### [YOUR GOAL]
The lines to copy from the data below are those that hold the string "minibinder".

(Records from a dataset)
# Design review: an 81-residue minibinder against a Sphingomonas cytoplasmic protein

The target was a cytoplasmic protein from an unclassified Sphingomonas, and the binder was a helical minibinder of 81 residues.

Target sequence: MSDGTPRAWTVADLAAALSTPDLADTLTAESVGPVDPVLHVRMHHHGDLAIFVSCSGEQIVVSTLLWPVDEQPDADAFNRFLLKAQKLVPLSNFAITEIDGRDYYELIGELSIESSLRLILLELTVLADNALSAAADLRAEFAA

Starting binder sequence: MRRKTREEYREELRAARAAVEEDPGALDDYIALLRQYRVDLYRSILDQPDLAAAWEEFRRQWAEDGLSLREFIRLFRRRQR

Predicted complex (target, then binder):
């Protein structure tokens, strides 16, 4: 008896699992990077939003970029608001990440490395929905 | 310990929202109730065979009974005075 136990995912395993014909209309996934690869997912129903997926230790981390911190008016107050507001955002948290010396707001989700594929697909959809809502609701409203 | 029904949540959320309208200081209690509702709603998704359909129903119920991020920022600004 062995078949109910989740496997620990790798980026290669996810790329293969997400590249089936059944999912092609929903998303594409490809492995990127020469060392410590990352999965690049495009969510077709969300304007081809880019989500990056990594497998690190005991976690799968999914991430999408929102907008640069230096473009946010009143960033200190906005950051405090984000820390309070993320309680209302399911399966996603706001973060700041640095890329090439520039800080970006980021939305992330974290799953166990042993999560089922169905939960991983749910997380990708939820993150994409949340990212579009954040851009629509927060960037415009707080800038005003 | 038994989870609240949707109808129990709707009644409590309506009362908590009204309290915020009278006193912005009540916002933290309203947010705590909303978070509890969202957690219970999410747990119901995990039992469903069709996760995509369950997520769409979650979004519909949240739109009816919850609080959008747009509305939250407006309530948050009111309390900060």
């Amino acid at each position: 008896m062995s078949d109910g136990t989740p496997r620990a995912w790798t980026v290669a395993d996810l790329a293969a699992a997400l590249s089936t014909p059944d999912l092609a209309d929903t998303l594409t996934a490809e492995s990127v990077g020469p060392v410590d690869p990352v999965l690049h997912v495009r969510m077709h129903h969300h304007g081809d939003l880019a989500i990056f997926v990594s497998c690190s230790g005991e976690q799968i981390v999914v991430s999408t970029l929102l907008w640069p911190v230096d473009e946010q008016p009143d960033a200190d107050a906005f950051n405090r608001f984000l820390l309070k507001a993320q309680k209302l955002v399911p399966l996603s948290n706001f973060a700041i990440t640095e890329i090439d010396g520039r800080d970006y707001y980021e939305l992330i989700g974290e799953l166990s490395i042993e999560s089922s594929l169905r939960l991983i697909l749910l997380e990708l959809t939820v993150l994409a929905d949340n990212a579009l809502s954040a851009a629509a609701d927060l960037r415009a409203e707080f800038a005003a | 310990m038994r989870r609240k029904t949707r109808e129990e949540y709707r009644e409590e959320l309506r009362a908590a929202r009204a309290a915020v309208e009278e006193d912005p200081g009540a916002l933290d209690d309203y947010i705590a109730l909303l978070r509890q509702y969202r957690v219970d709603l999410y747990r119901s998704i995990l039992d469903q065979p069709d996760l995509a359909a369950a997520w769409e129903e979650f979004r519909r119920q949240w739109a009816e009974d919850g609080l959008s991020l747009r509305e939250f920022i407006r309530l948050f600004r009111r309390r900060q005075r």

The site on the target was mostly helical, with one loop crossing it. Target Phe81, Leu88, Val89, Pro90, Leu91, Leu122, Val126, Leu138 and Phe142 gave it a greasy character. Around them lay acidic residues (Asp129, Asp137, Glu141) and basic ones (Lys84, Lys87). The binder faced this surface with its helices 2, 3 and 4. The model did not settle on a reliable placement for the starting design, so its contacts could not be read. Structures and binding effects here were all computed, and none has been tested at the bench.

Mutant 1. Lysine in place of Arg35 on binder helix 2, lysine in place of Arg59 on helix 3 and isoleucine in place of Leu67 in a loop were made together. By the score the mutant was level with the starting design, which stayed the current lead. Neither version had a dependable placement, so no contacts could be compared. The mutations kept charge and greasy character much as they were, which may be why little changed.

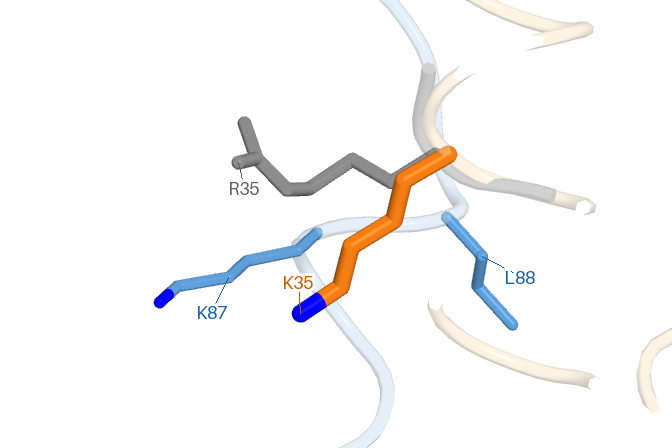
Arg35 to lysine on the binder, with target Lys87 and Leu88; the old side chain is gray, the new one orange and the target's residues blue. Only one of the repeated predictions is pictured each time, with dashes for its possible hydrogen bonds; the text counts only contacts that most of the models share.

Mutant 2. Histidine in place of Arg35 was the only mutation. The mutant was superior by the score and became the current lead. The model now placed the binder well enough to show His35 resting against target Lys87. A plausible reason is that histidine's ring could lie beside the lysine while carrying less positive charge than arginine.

### [WORKED SOLUTION]
# Design review: an 81-residue minibinder against a Sphingomonas cytoplasmic protein
The target was a cytoplasmic protein from an unclassified Sphingomonas, and the binder was a helical minibinder of 81 residues.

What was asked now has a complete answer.